Inmediatamente después de esos casos están las cuestiones relacionadas con la Ley de Cuidado de Salud a Bajo Precio, los derechos al aborto y los derechos de la comunidad LGBTQIA +. En su audiencia de confirmación, alarmó a los activistas cuando se negó a comentar sobre ciertas decisiones históricas que protegían los derechos de las personas LGBTQ +.

Si bien permaneció en gran parte en silencio sobre la Ley de Cuidado de Salud a Bajo Precio, en el pasado ha criticado al presidente del Tribunal Supremo John G. Roberts Jr. por defender la Ley de Cuidado de Salud a Bajo Precio. Y aunque afirmó que no tenía una agenda en lo que respecta al aborto, en el pasado firmó su nombre en una convocatoria para revocar Roe v. Wade. Aunque detesto mencionar su religión, porque los jueces tienen derecho a practicar su religión al igual que cualquier ciudadano estadounidense tiene ese derecho, sería negligente no señalar que está enredada en un grupo religioso ultraconservador, y no está claro que ella podrá separar sus creencias religiosas de sus decisiones. Después de todo, ahora tiene un historial de elegir sus valores singulares sobre los valores de la gente. No nos ha dado ninguna razón para creer que tiene en mente los mejores intereses de nadie más que de ella misma y de aquellos que piensan como ella.

En conjunto, esto significa que millones pueden perder su atención médica y el acceso al derecho al aborto. Significa que las parejas del mismo sexo podrían ser despojadas de derechos que ni siquiera deberían ser debatidos para empezar.

Ningún juez tiene la garantía de fallar de cierta manera, pero hay más que suficiente evidencia para hacer una conjetura informada sobre cómo gobernará, y también para preguntarse si su capacidad para decidir asuntos de manera justa se ve comprometida dada su confirmación rápida y objetivamente injusta.

La confirmación de la juez Amy Coney Barrett se siente como una pérdida, pero no debería ser una razón para rendirse.

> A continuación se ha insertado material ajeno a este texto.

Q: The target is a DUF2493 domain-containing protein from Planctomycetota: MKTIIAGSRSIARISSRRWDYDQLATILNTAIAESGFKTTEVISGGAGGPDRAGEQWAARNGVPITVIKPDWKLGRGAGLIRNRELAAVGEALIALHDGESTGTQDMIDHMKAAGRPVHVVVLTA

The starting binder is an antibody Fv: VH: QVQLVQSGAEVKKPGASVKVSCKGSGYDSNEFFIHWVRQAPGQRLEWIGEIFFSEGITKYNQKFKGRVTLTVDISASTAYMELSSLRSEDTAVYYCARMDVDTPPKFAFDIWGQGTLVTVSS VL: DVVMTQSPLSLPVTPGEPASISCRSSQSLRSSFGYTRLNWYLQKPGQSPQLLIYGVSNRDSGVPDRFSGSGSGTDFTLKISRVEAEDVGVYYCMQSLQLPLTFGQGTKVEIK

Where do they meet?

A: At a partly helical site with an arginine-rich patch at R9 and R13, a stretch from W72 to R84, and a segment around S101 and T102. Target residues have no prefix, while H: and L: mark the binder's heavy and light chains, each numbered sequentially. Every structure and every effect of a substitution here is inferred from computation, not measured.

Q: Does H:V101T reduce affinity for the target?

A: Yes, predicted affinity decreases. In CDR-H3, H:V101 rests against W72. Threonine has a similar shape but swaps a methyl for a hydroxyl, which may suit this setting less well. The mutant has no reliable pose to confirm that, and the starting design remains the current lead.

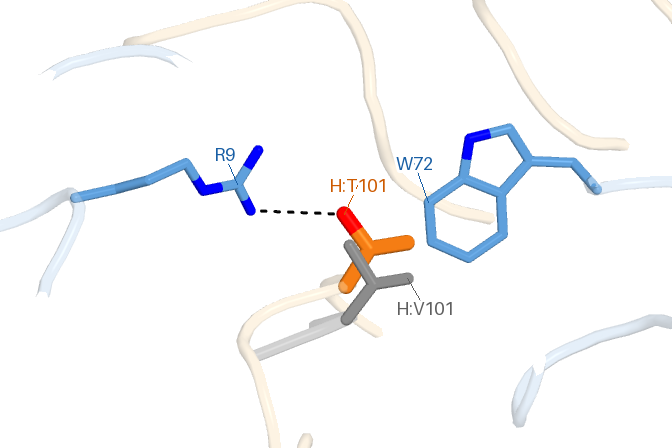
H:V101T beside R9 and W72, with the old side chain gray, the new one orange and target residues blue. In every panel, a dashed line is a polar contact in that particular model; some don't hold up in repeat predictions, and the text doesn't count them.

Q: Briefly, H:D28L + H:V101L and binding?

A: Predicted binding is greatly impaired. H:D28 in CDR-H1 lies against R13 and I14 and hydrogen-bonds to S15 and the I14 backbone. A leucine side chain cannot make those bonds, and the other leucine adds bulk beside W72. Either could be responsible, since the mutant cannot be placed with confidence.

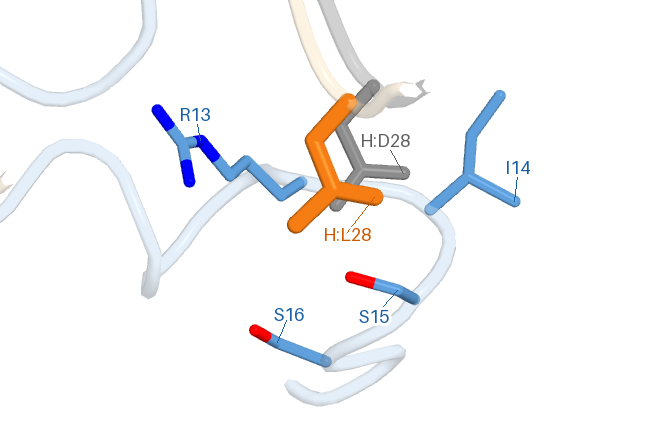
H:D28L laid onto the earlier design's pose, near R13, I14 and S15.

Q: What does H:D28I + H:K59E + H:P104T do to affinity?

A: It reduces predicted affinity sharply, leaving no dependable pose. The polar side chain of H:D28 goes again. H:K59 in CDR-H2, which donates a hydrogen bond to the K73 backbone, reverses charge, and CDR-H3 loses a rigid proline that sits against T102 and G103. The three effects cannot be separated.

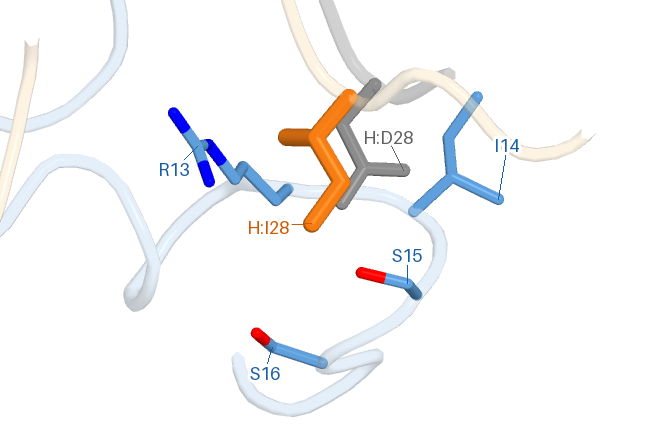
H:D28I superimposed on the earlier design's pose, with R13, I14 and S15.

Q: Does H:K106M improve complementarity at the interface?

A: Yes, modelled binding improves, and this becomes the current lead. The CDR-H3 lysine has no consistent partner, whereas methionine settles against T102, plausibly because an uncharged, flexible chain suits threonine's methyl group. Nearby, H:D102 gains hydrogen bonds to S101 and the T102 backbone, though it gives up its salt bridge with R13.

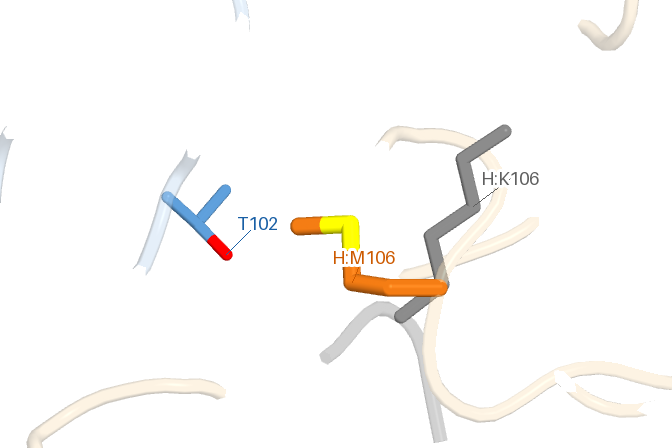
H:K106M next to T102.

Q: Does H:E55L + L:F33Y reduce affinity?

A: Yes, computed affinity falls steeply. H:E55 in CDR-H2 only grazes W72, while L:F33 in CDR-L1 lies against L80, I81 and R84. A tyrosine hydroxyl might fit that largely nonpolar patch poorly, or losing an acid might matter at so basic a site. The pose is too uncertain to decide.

Como votantes, no estamos indefensos. Su confirmación es un recordatorio de que la votación es importante. Poner en marcha líderes que valoren la justicia es importante. Su confirmación es otro recordatorio de que tenemos una voz y que podemos hacerla oír. Perdimos la lucha por este escaño, pero no hemos perdido esta elección. Por favor vota.